=== Material provided ===
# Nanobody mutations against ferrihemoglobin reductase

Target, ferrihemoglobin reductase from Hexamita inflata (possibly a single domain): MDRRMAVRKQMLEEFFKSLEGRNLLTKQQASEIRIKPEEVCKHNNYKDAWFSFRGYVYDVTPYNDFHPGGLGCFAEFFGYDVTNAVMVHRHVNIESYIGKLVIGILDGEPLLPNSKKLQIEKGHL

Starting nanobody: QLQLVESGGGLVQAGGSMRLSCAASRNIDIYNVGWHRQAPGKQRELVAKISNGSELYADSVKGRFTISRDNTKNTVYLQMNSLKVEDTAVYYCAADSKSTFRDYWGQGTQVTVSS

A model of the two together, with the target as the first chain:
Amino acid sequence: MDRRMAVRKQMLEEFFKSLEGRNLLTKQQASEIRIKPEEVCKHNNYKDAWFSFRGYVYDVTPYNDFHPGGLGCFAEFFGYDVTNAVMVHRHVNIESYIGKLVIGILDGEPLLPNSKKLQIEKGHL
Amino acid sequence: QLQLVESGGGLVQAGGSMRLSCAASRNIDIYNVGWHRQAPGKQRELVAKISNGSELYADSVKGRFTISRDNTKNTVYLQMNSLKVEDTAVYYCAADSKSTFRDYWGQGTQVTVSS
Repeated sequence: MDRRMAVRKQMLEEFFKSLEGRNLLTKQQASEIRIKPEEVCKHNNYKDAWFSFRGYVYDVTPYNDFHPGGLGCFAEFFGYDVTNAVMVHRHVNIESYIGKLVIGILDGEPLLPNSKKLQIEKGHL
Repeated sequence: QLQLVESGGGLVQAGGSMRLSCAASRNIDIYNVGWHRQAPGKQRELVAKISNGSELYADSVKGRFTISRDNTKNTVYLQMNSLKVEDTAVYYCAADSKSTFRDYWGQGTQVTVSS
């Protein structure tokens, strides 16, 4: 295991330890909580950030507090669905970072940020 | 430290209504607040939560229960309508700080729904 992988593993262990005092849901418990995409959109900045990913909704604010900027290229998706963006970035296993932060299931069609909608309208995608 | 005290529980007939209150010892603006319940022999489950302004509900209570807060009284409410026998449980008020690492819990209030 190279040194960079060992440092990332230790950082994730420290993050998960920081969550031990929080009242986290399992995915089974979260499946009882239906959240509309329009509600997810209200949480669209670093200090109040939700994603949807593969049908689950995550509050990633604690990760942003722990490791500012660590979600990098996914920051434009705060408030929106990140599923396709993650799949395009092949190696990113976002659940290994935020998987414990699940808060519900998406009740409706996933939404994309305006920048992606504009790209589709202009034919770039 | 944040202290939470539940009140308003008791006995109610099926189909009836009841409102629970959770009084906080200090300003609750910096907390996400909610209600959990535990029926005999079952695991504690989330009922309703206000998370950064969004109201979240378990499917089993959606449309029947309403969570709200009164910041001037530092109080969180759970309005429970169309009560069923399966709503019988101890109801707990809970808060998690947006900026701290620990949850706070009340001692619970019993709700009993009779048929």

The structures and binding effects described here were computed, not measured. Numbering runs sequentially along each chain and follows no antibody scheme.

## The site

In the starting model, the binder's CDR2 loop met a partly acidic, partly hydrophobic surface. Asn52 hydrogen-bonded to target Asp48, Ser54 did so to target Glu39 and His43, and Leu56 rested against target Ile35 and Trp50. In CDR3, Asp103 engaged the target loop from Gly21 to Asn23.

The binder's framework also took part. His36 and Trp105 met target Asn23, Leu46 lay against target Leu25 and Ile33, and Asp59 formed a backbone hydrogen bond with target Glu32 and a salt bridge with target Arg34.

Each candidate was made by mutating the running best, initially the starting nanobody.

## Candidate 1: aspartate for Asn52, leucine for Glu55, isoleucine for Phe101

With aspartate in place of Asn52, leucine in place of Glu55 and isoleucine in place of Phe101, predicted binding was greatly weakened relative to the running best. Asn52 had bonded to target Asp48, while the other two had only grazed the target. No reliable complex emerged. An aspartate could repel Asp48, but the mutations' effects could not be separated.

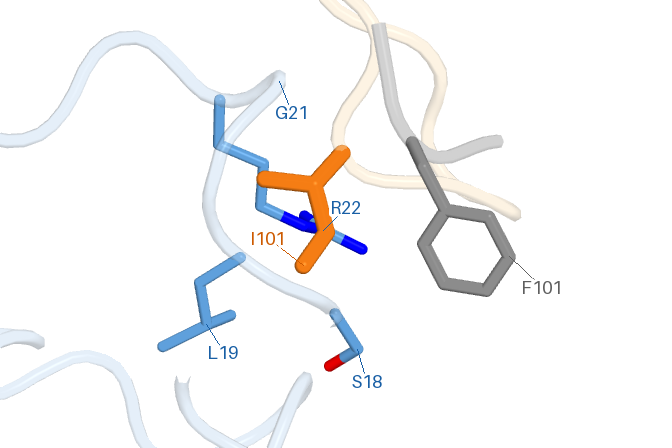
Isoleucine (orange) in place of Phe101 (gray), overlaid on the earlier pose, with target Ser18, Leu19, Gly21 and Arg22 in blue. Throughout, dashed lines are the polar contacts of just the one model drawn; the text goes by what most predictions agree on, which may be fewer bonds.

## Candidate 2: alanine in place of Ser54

=== Action item ===
All lines from the one holding "The structures and" through the last line of the records need to be copied exactly, both ends included, and the pictures left behind.

=== Task output ===
The structures and binding effects described here were computed, not measured. Numbering runs sequentially along each chain and follows no antibody scheme.

## The site

In the starting model, the binder's CDR2 loop met a partly acidic, partly hydrophobic surface. Asn52 hydrogen-bonded to target Asp48, Ser54 did so to target Glu39 and His43, and Leu56 rested against target Ile35 and Trp50. In CDR3, Asp103 engaged the target loop from Gly21 to Asn23.

The binder's framework also took part. His36 and Trp105 met target Asn23, Leu46 lay against target Leu25 and Ile33, and Asp59 formed a backbone hydrogen bond with target Glu32 and a salt bridge with target Arg34.

Each candidate was made by mutating the running best, initially the starting nanobody.

## Candidate 1: aspartate for Asn52, leucine for Glu55, isoleucine for Phe101

With aspartate in place of Asn52, leucine in place of Glu55 and isoleucine in place of Phe101, predicted binding was greatly weakened relative to the running best. Asn52 had bonded to target Asp48, while the other two had only grazed the target. No reliable complex emerged. An aspartate could repel Asp48, but the mutations' effects could not be separated.

Isoleucine (orange) in place of Phe101 (gray), overlaid on the earlier pose, with target Ser18, Leu19, Gly21 and Arg22 in blue. Throughout, dashed lines are the polar contacts of just the one model drawn; the text goes by what most predictions agree on, which may be fewer bonds.

## Candidate 2: alanine in place of Ser54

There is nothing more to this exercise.